I stand as a Soldier for my Chief and Commander God and I am ready to march that march. With the Word, the Blood and the guidence of the Holy Spirit the end time message will get out there.
Ask yourself these questions! Are you tired of not knowing what the future has in store for you? Is your life in turmoil? Are you sick of the same o’ same o’? Is there purpose in your live? Do you have problems with family and friends? Are others in control of your life? Do you feel lost and hopeless? Do you believe no one cares? If you have answered yes to just one of these question then your life can change.
Now ask yourself these Questions! Do you want to live out your life knowing you had an impact? Do you want balance in your life? Do you want to feel empowered? Would you like to care for someone?
How do I know this? Because I was just like you, once lost, forgotten, hopeless, dead in the spirit. Just when I thought my world would come to an end I was introduced to the Lord and accepted Him as my personal Savior and my life has completely changed since then.
I grew up in a christian family. All through my youth I was a church goer. I was involved in the local youth group and later the senior youth group. I grew up in a very strict environment. So strict that I became very angry and became a rebel getting into trouble and causing trouble and not for a moment did I care. I hated everything about God and church. By the time I was 17, I was out of the house living in Toronto walking down the wrong path. I was a controlling individual who became an alcoholic. I was married twice and lived common-law with two others. I had a rage of jealousy that controlled all my thoughts and doings. I committed adultery and lived a life of secrecy. Keeping two partners on the hook at once. I was filled with anger and envy. I wanted to live a life that I dictated and that I deserved. By my early twenties my life was on the path of total and utter destruction. Between being dishonest in my marriages and being comfortable living a lie I became dishonest in all aspects of my life. Truly believing in my lies and not being able to tell the difference between what the truth was and what wasn’t. This way of thinking brought me to divorce court.

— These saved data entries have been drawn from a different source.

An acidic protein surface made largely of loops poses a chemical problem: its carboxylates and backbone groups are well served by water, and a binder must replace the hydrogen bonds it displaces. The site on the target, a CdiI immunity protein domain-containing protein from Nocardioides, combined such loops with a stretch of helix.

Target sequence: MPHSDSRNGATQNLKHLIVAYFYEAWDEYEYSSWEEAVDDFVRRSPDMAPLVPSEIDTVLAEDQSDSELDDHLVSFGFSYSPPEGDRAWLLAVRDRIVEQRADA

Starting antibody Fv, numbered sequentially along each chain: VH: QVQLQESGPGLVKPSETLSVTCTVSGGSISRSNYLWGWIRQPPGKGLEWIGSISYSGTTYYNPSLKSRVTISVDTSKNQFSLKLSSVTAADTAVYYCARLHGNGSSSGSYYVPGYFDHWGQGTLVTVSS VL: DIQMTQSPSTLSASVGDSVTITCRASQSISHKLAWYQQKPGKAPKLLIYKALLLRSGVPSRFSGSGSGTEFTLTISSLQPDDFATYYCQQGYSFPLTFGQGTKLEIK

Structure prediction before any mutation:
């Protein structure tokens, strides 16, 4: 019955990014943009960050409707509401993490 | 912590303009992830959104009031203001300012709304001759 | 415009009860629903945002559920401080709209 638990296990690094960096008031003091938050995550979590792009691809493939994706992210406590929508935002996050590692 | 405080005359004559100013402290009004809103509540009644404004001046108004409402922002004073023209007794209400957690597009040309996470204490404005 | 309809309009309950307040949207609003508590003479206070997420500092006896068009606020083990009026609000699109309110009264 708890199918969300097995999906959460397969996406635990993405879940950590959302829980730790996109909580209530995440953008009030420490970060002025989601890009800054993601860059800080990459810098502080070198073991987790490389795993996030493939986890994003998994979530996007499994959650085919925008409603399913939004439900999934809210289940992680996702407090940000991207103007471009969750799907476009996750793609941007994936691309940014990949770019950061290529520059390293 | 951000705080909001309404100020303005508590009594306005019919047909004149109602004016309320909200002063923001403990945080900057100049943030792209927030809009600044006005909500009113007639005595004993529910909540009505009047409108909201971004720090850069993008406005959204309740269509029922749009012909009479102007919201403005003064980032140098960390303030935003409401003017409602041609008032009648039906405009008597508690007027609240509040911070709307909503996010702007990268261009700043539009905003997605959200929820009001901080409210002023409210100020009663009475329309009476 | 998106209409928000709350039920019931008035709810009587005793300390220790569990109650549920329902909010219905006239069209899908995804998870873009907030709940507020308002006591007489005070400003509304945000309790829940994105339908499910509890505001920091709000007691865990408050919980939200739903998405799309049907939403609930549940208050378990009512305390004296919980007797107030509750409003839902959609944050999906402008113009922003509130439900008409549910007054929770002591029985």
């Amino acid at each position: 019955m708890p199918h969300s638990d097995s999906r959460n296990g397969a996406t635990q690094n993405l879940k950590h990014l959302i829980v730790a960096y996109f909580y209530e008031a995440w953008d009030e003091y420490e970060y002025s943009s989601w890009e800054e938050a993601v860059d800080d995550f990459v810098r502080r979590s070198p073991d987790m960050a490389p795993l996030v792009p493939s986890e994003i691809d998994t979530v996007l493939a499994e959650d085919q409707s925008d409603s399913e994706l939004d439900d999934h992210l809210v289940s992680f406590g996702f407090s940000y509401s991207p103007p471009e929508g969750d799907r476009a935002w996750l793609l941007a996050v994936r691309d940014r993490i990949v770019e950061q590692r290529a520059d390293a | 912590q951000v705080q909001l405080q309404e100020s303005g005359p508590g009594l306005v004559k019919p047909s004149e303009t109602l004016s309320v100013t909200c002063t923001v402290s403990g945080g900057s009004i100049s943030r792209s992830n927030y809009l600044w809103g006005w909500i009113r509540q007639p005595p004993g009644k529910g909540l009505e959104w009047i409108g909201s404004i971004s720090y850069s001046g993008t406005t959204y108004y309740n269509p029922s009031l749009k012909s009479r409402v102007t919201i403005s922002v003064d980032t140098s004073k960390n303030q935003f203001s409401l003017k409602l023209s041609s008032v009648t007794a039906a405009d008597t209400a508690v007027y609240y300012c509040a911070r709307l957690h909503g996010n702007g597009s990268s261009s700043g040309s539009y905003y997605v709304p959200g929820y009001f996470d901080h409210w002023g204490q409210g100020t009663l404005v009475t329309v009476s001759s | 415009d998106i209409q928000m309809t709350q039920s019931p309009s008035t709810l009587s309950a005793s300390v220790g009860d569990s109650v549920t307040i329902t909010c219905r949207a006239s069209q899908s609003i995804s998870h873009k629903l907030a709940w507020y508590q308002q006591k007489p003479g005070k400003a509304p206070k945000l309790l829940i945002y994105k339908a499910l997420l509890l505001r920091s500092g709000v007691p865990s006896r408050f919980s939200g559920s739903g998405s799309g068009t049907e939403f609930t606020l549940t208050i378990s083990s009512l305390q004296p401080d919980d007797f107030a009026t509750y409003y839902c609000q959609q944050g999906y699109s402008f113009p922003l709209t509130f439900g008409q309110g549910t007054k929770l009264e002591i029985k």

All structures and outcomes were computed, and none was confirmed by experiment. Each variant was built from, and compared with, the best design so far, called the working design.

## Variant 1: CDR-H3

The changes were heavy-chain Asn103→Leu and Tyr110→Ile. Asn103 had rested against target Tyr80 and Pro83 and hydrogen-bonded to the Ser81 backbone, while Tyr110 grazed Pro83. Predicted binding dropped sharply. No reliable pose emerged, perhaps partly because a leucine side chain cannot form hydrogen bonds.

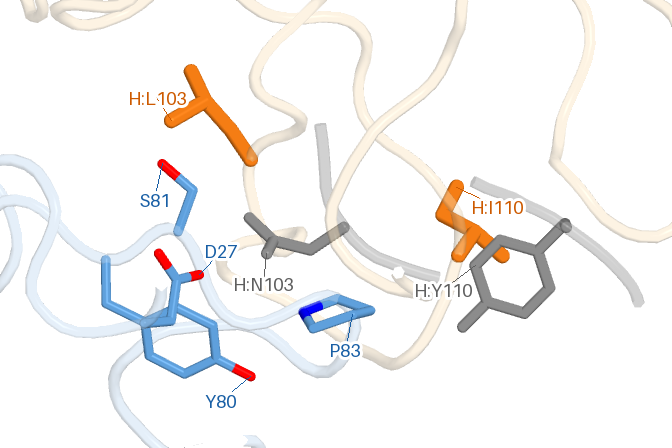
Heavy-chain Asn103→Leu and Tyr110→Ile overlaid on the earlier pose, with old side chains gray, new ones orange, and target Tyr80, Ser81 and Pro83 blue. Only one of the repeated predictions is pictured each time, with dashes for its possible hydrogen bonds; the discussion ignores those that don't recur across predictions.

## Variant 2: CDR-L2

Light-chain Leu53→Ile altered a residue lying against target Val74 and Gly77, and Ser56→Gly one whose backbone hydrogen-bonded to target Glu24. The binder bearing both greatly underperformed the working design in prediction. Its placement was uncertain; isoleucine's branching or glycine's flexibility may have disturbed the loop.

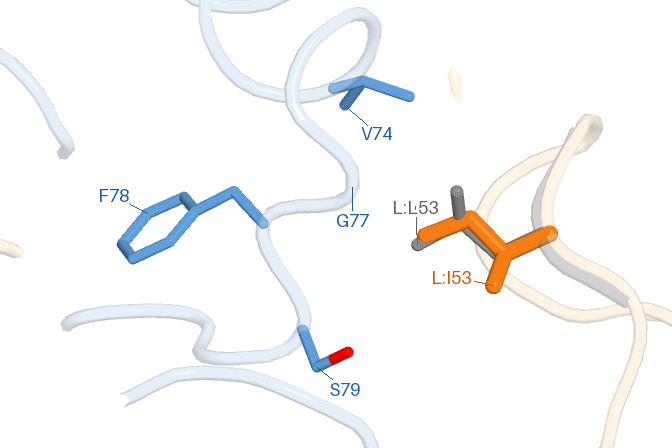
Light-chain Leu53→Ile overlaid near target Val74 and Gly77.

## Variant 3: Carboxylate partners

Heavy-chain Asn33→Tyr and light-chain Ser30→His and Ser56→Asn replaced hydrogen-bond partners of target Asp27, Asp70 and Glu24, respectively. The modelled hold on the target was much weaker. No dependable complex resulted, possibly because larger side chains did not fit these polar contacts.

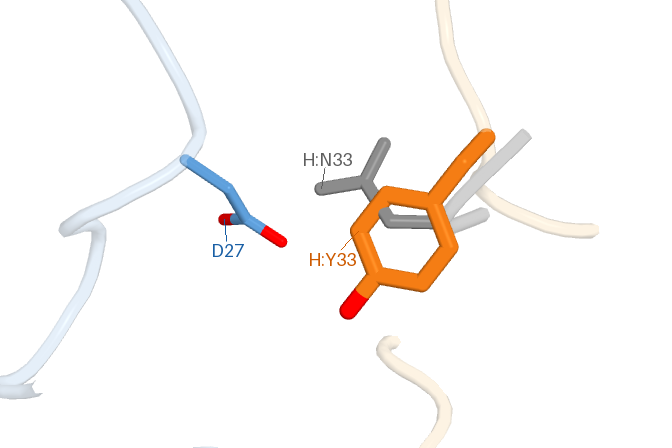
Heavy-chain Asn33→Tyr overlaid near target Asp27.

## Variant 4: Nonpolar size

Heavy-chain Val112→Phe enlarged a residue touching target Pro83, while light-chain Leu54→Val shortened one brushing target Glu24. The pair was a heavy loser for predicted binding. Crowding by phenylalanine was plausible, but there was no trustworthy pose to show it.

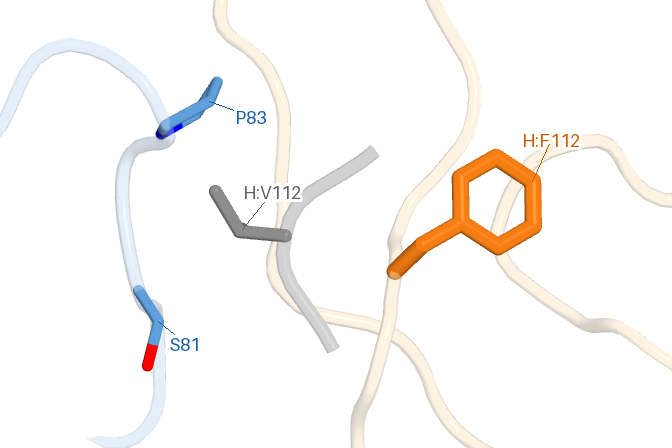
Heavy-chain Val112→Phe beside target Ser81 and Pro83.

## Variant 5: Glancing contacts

At the age of 33 I decided enough was enough and tried to walk a better path. It seems okay for a while but then I realized it was all a fantasy and what was there before was still there. Finally one night something just happened to me as I was driving. It was as if a supernatural power came over me and in an instant I found myself scared alone and being brutally beating up. After that experience I went into a search of understanding. I finally came to understand that I had been touched and shaken up by God. A sort of wake up call. My life continued on after that still drinking and partying still being the center of attention when along came my wife who herself has her own testimony, but with her came a sense of peace and balance. Within this new found peace I started to discover who I was and it wasn’t pretty.
After Breaking my back and having no choice but to lay still I picked up my Bible and started to read once again. When the doctor told me I most likely not walk again or at least noy normally I refuge what he said cause my bible told me all things are possible through God.
Together my wife and I started to go to a church called Lighthouse Ministries of Abbotsford. A church for the spiritually wounded and a safe place to come to. There I came to realize something I always knew that through Jesus Christ I could be forgiven for all my ways and that He would be my guiding light.
From there I started a journey in the walk with the Lord. Now it hasn’t been easy and I had a lot of work to do. I keep my eyes focused on Jesus and the principles He has taught us. From time to time I slipped a little, but with true repentance He has graced me with His presence and set me back on that path.
Today I am an Ordained Pastor with Lighthouse and have the call to be an Evangelist. I have been very blessed with a huge healing ministry a park ministry an outreach ministry and a coffee shop ministry. In October the lord released me from all those ministries to start a mission trip. Not outside of North America like most but to stay within my own country as it was said to me in a vision the back door is open so stand on Guard. I am in the mission Feilds of Newfoundland where North America first started way back in the day fighting th enemy every day. I am here for two purposes one to establish a church for the spiritualy wounded and two, to spread the good news about Jesus and the free gift of Salvation before time runs out.
I want to invite you to change the ways of your life. I want you to know that through Jesus Christ that can happen. God gives each of us free will. Is it your will to live a life of utter turmoil or would you rather live a life to its fullest knowing that your reward awaits you? Think about it.